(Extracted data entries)

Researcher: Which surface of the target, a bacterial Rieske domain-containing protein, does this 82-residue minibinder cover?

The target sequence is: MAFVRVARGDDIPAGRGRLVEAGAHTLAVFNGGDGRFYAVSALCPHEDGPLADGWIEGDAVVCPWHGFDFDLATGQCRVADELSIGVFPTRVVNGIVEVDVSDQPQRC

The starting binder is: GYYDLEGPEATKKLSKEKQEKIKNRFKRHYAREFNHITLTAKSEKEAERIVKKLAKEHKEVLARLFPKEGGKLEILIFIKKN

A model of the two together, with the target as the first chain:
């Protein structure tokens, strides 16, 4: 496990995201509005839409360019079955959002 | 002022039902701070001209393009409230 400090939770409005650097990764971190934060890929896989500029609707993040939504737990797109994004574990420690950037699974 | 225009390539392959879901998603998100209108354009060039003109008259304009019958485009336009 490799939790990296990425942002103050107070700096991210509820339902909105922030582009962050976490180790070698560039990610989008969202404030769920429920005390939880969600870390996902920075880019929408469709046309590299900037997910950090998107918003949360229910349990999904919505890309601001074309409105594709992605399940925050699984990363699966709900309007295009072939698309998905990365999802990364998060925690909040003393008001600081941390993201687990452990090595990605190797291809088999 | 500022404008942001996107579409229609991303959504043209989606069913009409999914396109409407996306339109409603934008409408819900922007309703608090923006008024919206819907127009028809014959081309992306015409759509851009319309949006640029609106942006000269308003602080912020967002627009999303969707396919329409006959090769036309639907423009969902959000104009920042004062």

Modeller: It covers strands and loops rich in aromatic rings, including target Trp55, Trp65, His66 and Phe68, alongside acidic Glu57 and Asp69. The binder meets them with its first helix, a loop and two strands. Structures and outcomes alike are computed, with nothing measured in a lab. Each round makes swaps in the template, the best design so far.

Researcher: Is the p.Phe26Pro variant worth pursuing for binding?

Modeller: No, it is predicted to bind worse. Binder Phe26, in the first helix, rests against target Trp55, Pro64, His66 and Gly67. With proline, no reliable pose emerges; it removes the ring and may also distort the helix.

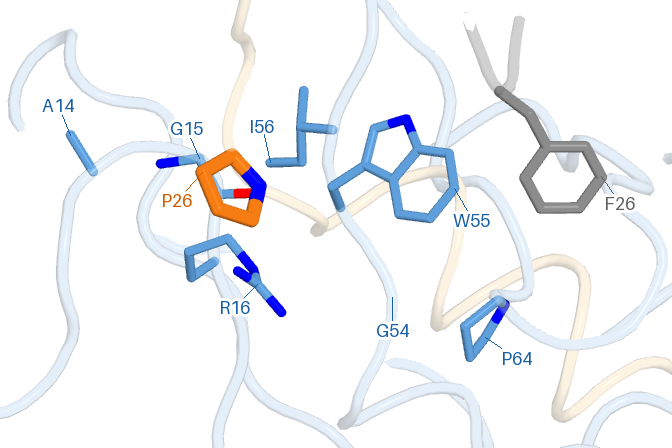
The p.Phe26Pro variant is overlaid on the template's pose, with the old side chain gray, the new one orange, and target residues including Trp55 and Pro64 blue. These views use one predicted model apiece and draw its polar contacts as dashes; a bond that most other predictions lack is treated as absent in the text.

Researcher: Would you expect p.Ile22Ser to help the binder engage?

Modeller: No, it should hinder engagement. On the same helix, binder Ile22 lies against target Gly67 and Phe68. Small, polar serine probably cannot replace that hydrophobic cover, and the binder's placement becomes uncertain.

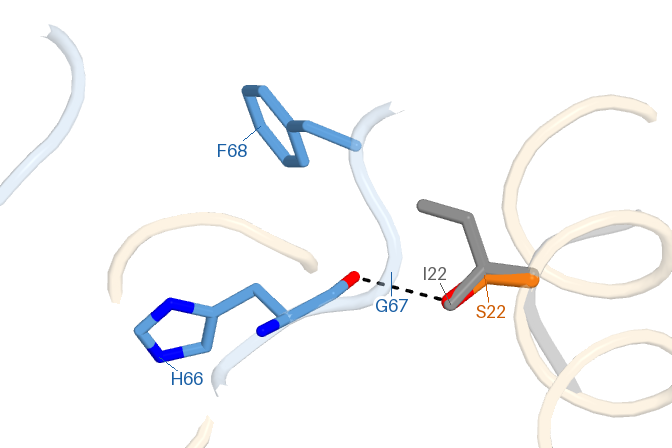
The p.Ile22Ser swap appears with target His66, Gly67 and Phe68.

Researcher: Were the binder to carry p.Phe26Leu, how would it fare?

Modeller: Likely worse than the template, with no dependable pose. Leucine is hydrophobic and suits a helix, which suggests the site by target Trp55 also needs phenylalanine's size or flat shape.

_ACTIVITY_
Start with the first line of the data and print every line exactly. The line containing "A model of the" is the last one to include.

_RESPONSE_
Researcher: Which surface of the target, a bacterial Rieske domain-containing protein, does this 82-residue minibinder cover?

The target sequence is: MAFVRVARGDDIPAGRGRLVEAGAHTLAVFNGGDGRFYAVSALCPHEDGPLADGWIEGDAVVCPWHGFDFDLATGQCRVADELSIGVFPTRVVNGIVEVDVSDQPQRC

The starting binder is: GYYDLEGPEATKKLSKEKQEKIKNRFKRHYAREFNHITLTAKSEKEAERIVKKLAKEHKEVLARLFPKEGGKLEILIFIKKN

A model of the two together, with the target as the first chain:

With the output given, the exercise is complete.